[Material for this task Boundary: Start]

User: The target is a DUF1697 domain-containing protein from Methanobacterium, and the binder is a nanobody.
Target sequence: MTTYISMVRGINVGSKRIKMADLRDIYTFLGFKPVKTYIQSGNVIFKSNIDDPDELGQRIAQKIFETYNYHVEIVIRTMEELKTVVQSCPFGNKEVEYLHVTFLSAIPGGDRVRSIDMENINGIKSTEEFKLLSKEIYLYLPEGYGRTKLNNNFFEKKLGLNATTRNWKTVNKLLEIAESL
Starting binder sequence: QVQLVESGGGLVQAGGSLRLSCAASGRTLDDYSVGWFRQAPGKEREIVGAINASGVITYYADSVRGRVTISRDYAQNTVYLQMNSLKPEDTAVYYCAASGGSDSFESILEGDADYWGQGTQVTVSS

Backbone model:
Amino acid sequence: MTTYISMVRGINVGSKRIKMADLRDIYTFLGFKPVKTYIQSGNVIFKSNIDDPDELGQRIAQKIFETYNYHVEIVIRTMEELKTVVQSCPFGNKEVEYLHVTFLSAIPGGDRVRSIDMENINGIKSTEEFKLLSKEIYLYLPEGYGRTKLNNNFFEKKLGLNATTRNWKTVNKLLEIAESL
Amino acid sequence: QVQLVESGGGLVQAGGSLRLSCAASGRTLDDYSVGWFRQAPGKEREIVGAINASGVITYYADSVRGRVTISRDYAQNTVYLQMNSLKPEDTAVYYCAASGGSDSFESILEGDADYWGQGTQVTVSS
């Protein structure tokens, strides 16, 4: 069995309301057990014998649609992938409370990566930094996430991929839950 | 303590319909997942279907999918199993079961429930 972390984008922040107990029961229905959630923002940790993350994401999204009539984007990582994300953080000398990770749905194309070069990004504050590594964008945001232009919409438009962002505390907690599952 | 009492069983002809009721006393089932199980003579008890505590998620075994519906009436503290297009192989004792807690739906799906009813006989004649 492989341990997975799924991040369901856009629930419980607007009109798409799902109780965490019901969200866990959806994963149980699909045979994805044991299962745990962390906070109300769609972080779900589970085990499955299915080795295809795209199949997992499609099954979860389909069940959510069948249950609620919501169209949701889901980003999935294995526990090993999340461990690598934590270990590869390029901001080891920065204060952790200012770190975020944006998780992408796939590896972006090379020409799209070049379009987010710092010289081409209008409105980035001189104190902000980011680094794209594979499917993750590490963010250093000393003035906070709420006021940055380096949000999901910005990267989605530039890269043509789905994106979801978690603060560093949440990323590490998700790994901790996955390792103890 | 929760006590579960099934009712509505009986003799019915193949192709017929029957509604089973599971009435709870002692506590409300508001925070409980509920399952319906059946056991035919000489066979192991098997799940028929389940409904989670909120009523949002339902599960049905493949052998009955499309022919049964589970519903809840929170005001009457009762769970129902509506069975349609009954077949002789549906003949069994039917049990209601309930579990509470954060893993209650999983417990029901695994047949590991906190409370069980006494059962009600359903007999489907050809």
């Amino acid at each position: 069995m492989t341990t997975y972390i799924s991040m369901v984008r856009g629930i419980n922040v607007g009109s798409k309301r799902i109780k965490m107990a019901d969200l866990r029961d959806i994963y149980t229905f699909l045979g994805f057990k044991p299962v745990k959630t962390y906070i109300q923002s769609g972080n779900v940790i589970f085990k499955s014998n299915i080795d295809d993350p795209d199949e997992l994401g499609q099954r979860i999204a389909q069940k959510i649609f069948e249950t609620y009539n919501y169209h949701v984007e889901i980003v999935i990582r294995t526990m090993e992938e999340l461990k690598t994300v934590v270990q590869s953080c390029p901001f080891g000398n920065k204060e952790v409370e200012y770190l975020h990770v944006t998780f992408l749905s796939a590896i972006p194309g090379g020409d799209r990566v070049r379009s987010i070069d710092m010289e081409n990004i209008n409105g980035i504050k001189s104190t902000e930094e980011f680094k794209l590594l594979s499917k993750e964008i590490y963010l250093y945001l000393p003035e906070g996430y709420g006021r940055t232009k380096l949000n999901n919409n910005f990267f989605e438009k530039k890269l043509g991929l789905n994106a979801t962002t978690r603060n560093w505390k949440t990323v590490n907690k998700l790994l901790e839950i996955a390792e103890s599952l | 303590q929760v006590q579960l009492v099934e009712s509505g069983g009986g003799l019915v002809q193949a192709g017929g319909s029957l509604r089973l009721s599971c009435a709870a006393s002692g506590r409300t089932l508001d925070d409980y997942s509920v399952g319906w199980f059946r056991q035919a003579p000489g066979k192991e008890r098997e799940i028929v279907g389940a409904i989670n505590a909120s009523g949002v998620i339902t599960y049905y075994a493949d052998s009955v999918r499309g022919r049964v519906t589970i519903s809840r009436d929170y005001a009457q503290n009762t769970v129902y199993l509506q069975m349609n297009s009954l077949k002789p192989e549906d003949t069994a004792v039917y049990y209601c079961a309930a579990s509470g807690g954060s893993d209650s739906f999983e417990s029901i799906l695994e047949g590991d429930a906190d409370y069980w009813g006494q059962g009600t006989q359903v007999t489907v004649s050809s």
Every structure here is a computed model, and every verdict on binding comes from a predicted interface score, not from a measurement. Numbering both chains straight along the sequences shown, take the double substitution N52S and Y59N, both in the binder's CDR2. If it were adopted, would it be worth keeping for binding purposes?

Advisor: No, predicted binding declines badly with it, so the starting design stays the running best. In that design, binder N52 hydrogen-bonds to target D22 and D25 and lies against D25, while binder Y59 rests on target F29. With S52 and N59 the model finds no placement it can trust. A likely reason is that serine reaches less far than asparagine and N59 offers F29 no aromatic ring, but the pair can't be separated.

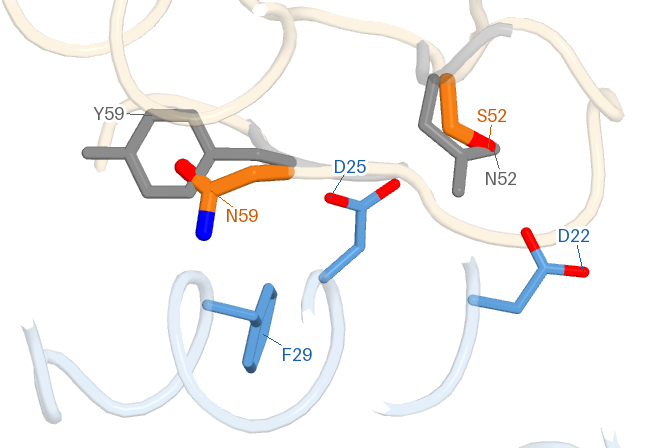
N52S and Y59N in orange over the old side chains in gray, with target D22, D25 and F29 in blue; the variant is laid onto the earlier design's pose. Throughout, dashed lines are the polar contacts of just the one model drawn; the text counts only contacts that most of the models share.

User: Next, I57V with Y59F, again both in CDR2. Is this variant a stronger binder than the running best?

[Material for this task Boundary: End]

Assignment: Give the number of lines in the records that contain the string "MTTYISMVRGINVGSKRIKMADLRDIYTFLGFKPVKTYIQSGNVIFKSNIDDPDELGQRIAQKIFETYNYHVEIVIRTMEELKTVVQSCPFGNKEVEYLHVTFLSAIPGGDRVRSIDMENINGIKSTEEFKLLSKEIYLYLPEGYGRTKLNNNFFEKKLGLNATTRNWKTVNKLLEIAESL", and nothing besides.

Exercise answer: 2